His team created and ran thousands of computer climate simulations models—even tapping a large network of off-hours home computers volunteered by weather enthusiasts through the distributed computing project climateprediction.net.

Their seasonal forecasts compared real world conditions with those of a parallel fall 2000 in which the 20th century’s greenhouse gas emissions and related warming had not occurred, to arrive at an estimate revealing how the odds of a similar event might have changed over time.

“When we fed all these weather simulations into a flood model from Risk Management Solutions (RMS) we found that the odds of these floods occurring in autumn 2000 likely increased by about double or more,” he told reporters.

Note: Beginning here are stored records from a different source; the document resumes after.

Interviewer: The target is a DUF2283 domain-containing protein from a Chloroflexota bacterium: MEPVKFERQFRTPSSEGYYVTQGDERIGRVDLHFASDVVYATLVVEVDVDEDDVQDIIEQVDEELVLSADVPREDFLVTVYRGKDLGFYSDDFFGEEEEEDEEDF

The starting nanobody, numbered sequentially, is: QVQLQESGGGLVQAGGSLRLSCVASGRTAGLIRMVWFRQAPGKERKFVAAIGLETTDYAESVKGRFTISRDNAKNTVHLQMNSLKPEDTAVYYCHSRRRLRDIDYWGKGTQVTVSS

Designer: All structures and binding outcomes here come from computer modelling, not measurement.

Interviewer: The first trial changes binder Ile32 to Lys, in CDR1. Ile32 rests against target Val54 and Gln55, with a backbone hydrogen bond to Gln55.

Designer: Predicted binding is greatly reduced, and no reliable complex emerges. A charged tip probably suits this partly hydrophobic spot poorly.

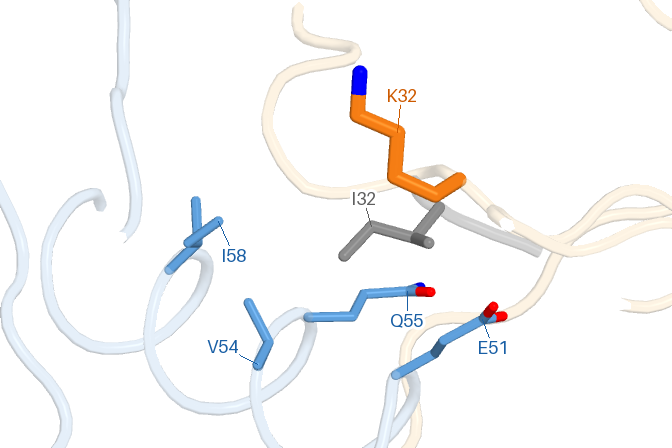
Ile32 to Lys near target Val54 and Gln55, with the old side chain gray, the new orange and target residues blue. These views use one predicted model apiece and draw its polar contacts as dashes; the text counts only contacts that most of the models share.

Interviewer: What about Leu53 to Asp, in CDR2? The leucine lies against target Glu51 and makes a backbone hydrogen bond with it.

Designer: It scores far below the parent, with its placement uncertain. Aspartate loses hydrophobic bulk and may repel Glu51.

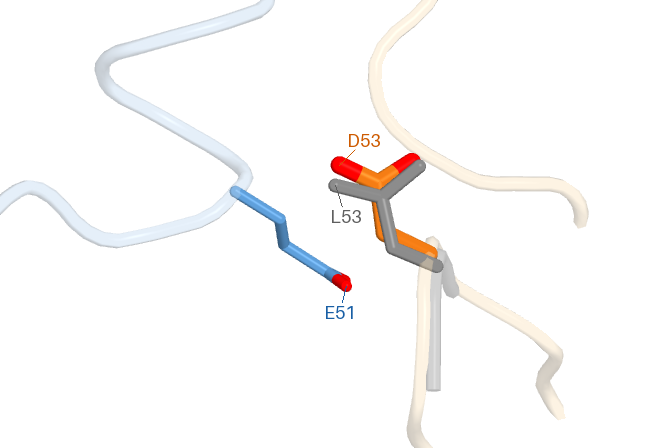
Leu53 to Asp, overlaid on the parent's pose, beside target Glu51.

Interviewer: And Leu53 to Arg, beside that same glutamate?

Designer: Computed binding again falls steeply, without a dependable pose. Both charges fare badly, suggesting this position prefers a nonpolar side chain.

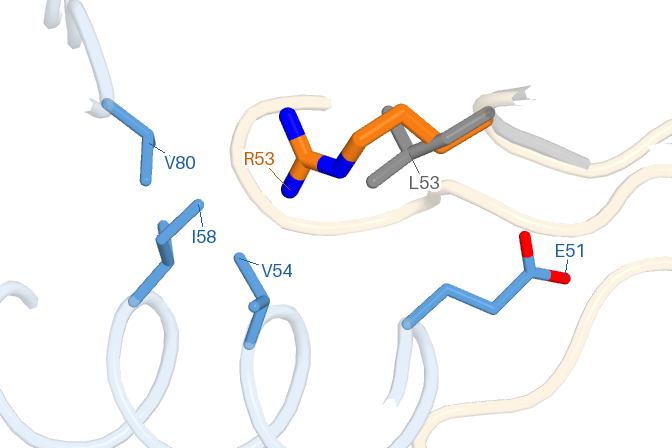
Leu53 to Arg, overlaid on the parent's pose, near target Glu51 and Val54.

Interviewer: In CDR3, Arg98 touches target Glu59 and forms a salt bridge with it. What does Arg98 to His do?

Ninety percent of the time, in fact, the model showed that the gases humans sent skyward over the past century raised the risk of flooding in England and Wales by more than 20 percent. In two out of every three models such floods were determined to be 90 percent more likely.

Where Water Is Wanted—And Where It’s Not

Myles Allen of the University of Oxford, in the United Kingdom, a co-author of the study of Britain’s Fall 2000 floods, said predicting the ways in which warming might impact different types of extreme weather events, in different locations around the world, is both daunting and vitally important.

“There will of course, for some time to come, be e­­­­­­­xtreme weather events happening that have been made less likely by human influence on climate,” he said. “You can’t assume just because the climate is changing and you see an extreme weather event that that particular weather event has been made more likely by climate change.

“Disentangling these things, and identifying—of the many extreme weather events that happen—which ones really have been made substantially more likely by human influence on climate, is a difficult but very interesting scientific endeavor.”